- Founded: 1921; 105 years ago American School of Osteopathy
- Type: Honor
- Affiliation: Independent
- Status: Active
- Emphasis: Osteopathic medicine
- Scope: National
- Colors: Crimson and Royal blue
- Symbol: Skull, Spine, and Femur
- Flower: Red carnation
- Publication: The Sigma Scope
- Chapters: 48
- Headquarters: c/o Deborah Ann Taubert Executive Director & Secretary-Treasurer PO Box 4096 Cedar Park, Texas 78613 United States
- Website: www.sigmasigmaphi.org

= Sigma Sigma Phi =

American osteopathic honor fraternity

Sigma Sigma Phi (ΣΣΦ or SSP), is an American osteopathic medicine honors fraternity for medical students training to be Doctors of Osteopathic Medicine (D.O.). Sigma Sigma Phi was founded in 1921 to preserve the highest class of medical scholastic excellence and includes community service. Criteria for membership into Sigma Sigma Phi include scholastic achievement, class rank, and dedication to community service.

==History==
Sigma Sigma Phi was founded in 1921 by students at the American School of Osteopathy (now A.T. Still University) in Kirksville, Missouri . These founders were J. A. Atkinson, R. M. Embry, P. I. Etter, J. J. Grace, A. W. King, N. J. McDonald, F. M. Stoffer, R. S. Tell, and Herbert Weber. The founders drew up the organization's constitution and bylaws.

The fraternity's objectives are:

- To further the science of Osteopathic Medicine and its standards of practice.
- To preserve the meaning of and encourage scholastic excellence.
- To continue a high degree of fellowship among its students.
- To cultivate relationships and understanding between the student bodies and officials, such as Faculty members of our Colleges.
- To foster allegiance to the American Osteopathic Association.
- To perpetuate Sigma Sigma Phi by preserving the principles and objectives of the organization.
Sigma Sigma Phi was incorporated and formed a second chapter at the Des Moines Still College of Osteopathy in 1925. In 1927, the American Osteopathic Association recognized Sigma Sigma Phi as the first honor society for osteopathy. The fraternity holds its annual convention during the annual meeting of the American Osteopathic Association, during which it elects its governing grand chapter.

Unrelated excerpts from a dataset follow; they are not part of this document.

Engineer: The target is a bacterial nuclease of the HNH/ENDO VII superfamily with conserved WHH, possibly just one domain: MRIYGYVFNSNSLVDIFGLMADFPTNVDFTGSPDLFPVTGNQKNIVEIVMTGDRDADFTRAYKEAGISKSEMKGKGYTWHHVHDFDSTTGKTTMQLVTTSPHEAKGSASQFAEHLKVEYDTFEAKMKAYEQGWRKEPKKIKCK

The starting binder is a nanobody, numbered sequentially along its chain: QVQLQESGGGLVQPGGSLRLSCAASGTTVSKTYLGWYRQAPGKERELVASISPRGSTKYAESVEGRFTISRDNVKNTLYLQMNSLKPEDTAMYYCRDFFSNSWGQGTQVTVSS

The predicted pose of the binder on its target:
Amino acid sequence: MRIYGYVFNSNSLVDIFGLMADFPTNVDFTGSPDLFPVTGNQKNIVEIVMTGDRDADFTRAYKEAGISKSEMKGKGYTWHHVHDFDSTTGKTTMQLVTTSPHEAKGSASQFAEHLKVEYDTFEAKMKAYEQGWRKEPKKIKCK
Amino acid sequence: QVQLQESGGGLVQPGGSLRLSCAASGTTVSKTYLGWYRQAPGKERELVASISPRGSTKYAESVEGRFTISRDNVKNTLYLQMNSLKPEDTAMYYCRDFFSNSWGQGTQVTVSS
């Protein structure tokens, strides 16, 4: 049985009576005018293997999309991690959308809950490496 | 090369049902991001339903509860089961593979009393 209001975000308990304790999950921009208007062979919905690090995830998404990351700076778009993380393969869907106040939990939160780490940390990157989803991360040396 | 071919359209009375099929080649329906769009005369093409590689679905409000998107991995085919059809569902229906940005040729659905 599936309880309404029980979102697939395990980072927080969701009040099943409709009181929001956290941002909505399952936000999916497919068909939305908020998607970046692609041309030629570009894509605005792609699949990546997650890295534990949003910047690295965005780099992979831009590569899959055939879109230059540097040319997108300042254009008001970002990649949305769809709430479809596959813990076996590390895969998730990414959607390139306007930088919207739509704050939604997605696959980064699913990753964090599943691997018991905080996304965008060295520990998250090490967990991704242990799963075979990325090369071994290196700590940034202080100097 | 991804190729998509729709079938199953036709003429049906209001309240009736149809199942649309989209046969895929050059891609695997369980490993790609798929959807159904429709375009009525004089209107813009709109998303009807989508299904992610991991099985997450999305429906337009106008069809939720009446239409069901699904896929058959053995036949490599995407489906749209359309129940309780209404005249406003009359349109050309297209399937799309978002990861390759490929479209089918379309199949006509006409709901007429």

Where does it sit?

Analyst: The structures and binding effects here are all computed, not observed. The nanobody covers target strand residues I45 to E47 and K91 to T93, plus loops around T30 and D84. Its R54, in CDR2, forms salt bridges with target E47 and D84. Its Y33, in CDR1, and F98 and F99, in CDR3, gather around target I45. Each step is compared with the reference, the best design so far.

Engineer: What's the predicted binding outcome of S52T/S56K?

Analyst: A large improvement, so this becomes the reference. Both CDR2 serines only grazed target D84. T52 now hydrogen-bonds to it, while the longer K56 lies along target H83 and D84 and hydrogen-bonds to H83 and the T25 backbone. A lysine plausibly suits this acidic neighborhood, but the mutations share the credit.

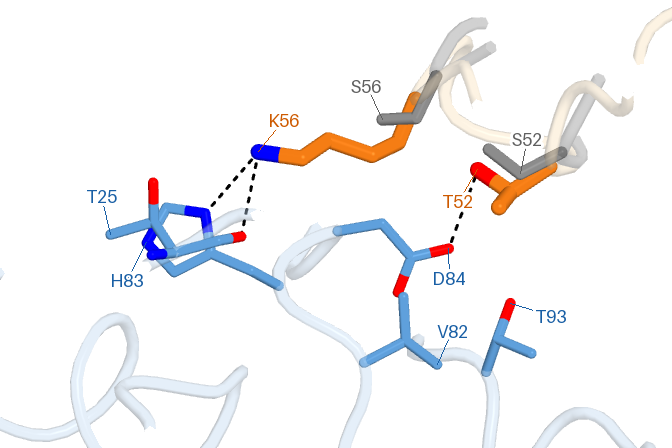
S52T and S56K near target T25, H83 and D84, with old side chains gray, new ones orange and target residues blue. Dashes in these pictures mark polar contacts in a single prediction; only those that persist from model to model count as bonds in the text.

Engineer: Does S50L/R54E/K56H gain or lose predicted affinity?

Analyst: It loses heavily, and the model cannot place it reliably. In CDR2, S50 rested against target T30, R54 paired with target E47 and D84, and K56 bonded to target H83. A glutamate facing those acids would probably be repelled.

Over the years, most osteopathic medical schools have added a local chapter. In 1962, it had five chapters and 953 initiates. As of 2012, there are 22 active chapters at 24 osteopathic medical school campuses in the United States.

== Symbols ==
Sigma Sigma Phi's emblem is shaped like a sternum, important in hematopoiesis, and includes a skull, spine, and femur. Its symbols are the skull which represents the center of learning, the spine which is the main symbol of osteopathy, and the femur which is in honor of founder Andrew T. Still.

Sigma Sigma's colors are crimson red and royal blue, representing virility and loyalty. Its flower is the red carnation.

==Membership==
Minimum criteria include:
1. Student chapter membership shall not exceed 25% of the total of the 1st, 2nd, 3rd, & 4th-year classes.
2. Must be an osteopathic medical student (a D.O. student).
3. Must have completed at least one semester of classroom work with high standards.
4. Must believe in a high degree of scholarship and service to college and/or profession.

However, each chapter is free to set more stringent requirements for admission.

== Activities ==
Some of the fraternity's activities include hosting a free neighborhood health fair, teaching CPR and first aid to Boy Scouts, holding a culinary party to collect funds for charity, and getting a sign-language interpreter to introduce sign-language medical terms to the pupils.